最近、ホームセンター業界ではワークウエアブームが起きている。ホームセンター大手を中心に、ワークウエア売場を拡大し、売上も順調に伸ばしている。とくに人気なのが、機能性だけでなく、デザイン性にもこだわった、カジュアルなワークウエアだ。ワークマン(群馬県/小濱英之社長)が一般消費者に火をつけたワークウエア市場を獲るために、各社はどのように取り組んでいるのか。
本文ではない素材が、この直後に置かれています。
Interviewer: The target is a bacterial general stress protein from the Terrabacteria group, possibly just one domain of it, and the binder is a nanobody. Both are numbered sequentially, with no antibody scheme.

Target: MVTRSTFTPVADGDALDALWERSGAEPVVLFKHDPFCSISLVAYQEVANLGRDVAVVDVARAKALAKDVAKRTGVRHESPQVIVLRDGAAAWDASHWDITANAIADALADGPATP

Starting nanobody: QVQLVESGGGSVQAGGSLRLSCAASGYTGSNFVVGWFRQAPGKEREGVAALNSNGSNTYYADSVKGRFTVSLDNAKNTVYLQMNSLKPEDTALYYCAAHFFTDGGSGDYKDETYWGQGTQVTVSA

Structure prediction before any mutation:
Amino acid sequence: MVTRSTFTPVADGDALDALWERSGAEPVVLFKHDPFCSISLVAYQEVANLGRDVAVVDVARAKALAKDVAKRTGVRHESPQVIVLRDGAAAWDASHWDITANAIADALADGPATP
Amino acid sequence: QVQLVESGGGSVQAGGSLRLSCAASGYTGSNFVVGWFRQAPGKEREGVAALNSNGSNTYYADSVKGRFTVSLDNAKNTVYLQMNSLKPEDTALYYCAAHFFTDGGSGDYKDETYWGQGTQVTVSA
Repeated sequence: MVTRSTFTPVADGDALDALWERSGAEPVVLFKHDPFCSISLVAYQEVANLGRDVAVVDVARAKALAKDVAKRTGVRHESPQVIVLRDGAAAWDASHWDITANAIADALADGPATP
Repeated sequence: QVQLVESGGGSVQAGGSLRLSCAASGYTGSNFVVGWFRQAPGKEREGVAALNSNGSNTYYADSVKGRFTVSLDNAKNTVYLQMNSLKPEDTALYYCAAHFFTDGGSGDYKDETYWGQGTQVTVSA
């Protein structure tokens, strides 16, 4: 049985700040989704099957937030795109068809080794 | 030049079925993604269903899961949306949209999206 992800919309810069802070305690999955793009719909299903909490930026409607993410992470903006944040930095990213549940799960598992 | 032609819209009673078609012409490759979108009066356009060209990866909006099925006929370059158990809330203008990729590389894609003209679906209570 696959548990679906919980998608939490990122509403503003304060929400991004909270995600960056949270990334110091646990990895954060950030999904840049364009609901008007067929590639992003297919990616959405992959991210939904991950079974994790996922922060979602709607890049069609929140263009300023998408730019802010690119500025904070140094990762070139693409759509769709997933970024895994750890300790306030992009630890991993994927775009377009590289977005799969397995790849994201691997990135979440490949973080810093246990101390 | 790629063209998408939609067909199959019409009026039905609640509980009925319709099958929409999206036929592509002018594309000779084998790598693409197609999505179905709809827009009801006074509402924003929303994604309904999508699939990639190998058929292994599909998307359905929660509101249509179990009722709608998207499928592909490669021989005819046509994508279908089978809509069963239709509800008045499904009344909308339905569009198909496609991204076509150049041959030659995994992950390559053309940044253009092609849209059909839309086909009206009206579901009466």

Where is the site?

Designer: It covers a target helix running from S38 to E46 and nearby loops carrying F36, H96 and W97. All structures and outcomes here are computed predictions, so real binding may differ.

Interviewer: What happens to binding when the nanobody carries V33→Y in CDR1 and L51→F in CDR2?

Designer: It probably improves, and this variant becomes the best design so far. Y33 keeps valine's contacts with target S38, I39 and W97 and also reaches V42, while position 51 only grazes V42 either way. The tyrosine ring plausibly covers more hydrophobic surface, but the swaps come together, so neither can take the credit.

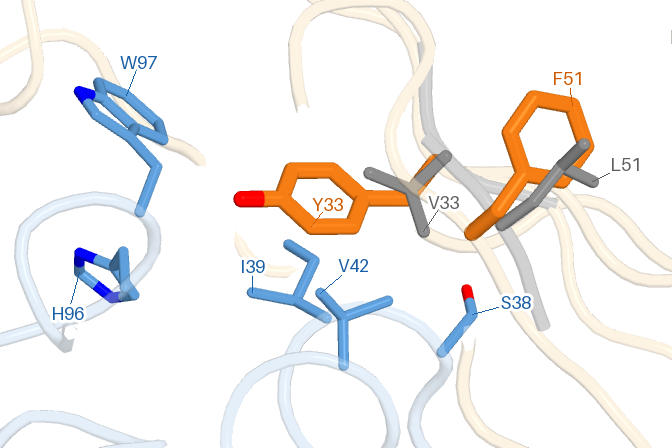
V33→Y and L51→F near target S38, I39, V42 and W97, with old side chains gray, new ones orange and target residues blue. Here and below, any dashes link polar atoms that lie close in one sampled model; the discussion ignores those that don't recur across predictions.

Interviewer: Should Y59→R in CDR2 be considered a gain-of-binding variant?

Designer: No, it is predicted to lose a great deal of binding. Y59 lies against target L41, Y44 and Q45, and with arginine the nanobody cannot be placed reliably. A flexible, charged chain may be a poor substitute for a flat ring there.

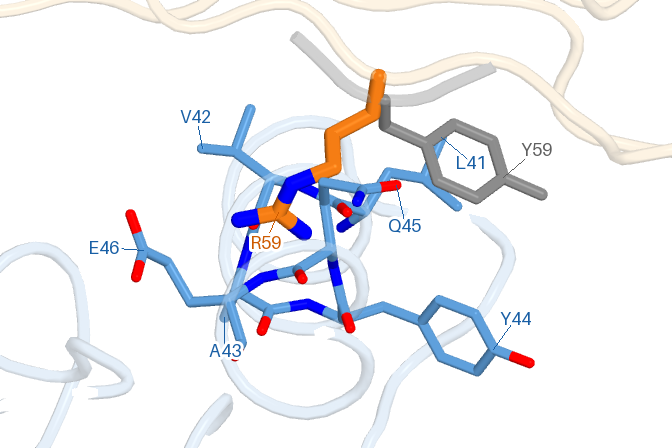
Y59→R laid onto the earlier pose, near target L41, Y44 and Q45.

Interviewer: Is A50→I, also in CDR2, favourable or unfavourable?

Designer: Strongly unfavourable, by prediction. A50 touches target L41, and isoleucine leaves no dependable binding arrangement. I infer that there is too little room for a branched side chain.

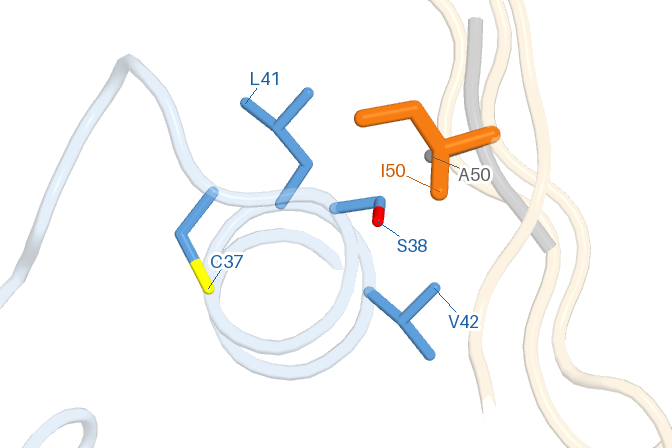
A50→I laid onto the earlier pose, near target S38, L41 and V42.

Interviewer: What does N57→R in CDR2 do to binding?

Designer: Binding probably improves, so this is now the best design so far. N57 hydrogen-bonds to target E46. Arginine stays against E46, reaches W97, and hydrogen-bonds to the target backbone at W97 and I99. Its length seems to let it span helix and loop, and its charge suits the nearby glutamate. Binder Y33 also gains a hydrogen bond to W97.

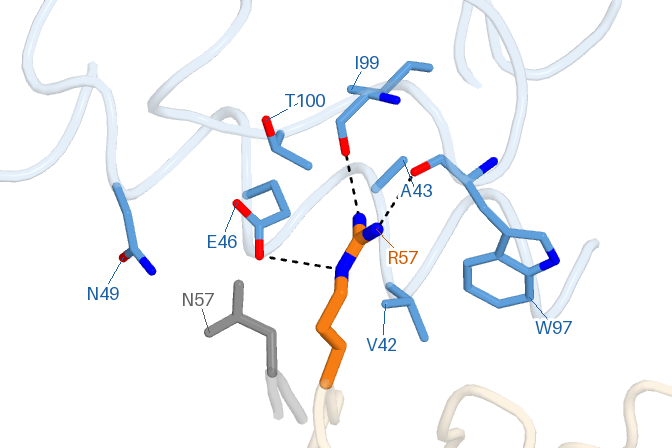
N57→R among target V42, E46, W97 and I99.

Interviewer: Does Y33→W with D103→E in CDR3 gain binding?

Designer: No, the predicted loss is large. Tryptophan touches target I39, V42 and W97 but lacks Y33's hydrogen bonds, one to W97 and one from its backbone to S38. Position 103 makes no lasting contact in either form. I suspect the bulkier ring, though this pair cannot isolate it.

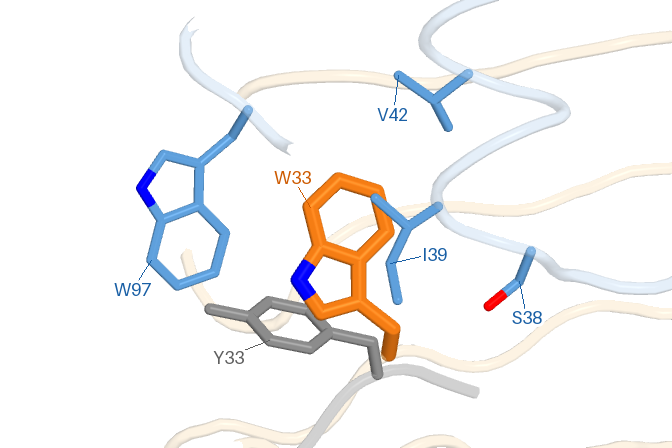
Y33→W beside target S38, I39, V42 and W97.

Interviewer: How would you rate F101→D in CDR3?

「メルカリが伸びてきたとき、ヤフーオークションも伸びた。まさに、メルカリはC to C市場を新しく創った」と、メルカリ元CIOの長谷川秀樹氏は語った。
これと似た現象がワークウエア市場でも起こっている。
この1年で、ワークウエア専門チェーンのワークマンは「一般消費者向けのワークウエア市場」というものを新たに創った。これまで機能性と価格を武器に、プロ向けのワークウエアショップを展開してきたが、デザイン性も加え、一般消費者もターゲットにした新業態「ワークマンプラス」を出店。ねらいどおり、客数を大幅に増やすことに成功し、既存店売上高も2ケタ以上伸ばしている。
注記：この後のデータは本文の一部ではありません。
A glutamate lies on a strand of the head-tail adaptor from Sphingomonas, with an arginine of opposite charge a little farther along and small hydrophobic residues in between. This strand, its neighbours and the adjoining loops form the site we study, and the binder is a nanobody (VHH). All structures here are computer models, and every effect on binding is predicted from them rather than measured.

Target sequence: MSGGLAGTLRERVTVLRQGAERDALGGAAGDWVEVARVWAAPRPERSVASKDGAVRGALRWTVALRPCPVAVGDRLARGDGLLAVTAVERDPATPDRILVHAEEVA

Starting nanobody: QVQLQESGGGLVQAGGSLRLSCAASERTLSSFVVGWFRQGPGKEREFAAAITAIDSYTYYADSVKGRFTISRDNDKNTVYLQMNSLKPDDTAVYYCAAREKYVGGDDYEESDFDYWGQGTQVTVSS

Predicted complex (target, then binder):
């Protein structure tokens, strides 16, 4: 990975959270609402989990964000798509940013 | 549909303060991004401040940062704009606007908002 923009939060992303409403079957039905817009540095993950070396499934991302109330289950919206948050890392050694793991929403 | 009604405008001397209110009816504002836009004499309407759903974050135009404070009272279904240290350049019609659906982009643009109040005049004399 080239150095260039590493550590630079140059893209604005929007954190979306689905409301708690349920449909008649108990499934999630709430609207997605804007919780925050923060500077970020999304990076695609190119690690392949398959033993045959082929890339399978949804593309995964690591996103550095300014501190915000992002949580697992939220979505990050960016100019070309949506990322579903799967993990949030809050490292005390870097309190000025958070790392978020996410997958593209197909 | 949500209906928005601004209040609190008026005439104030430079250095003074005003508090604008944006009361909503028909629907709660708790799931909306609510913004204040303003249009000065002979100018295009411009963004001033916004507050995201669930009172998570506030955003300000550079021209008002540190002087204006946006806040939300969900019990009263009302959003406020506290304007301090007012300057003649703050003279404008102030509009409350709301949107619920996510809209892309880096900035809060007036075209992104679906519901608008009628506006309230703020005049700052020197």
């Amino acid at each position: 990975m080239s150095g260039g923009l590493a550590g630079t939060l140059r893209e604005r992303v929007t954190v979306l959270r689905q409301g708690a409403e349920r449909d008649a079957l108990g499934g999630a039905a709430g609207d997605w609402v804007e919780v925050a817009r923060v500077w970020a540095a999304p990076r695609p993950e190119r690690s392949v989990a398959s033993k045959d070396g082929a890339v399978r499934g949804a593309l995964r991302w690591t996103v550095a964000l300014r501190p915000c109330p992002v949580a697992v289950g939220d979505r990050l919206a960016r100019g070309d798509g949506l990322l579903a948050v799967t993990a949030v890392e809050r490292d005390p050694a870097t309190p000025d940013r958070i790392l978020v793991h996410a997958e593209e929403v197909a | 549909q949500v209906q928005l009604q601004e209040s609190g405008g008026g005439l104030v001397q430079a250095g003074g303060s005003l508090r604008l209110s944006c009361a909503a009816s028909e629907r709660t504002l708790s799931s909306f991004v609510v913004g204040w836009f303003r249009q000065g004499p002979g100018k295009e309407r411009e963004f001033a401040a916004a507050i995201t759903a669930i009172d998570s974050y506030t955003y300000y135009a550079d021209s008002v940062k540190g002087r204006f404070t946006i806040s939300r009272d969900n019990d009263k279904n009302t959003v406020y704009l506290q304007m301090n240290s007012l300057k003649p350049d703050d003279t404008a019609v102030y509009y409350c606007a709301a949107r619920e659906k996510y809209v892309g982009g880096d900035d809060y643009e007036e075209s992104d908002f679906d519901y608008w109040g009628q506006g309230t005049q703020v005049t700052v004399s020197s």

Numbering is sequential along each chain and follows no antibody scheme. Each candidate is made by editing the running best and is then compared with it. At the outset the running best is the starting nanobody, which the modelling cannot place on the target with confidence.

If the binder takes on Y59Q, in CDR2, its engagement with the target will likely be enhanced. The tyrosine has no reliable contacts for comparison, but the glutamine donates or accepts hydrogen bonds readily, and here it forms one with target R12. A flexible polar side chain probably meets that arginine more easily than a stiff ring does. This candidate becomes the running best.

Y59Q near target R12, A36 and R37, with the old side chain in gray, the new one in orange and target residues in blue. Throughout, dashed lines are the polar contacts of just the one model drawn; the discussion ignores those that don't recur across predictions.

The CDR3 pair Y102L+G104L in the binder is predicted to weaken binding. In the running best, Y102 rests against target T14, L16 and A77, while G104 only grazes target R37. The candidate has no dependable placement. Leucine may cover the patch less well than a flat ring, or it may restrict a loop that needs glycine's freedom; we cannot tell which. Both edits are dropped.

このワークマンが火をつけたワークウエアブームがホームセンター業界にも波及し始めているのだ。ここでは、写真を交えて、最近のホームセンター各社の取り組みを紹介する。
まず、ワークマンと同様、ベイシアグループのカインズ(埼玉県/高家正行社長)。今年10月には、ジーンズブランドの「エドウィン」とコラボしたオリジナルのワークウエアを新発売。同月オープンした「カインズ浜松市野店」では、ワークウエア売場だけでなく、店舗入口の目立つ位置に、デジタルサイネージを使ってコーナーを設けている。
ヒーター内臓防寒ウエアが大ヒット!
LIXILビバ(埼玉県/渡邉修社長)も力を入れている。最近の新店ではワークウエア売場をしっかり確保し、女性向け商材も増やしている。さらに、PB(プライベートブランド)のヒーター内臓防寒ウエアは、テレビCMを打った効果もあり、品薄になるほど売れているという。
新しい取り組みを始めたのは島忠(埼玉県/岡野恭明社長)だ。10月に増床リニューアルした「ホームズ所沢店」(埼玉県所沢市)では、SPA(製造小売)型のアパレルブランド「Carabiner(カラビナ)」を初出店した。防水や伸縮などの機能性、価格だけでなく、デザイン性も追求したワークウエアとなっている。職人ではなく、30~40代のファミリー層の一般消費者をターゲットにしている。
ワークマンが火付け役となってけん引しているワークウエアブーム。オーバーストア化や、ネット通販やドラッグストアなどの他業態との競争激化で、市場の伸び悩みが続いているホームセンター業界にとって、アウトドアブームに続いて、市場を盛り上げることができる明るい材料となるかもしれない。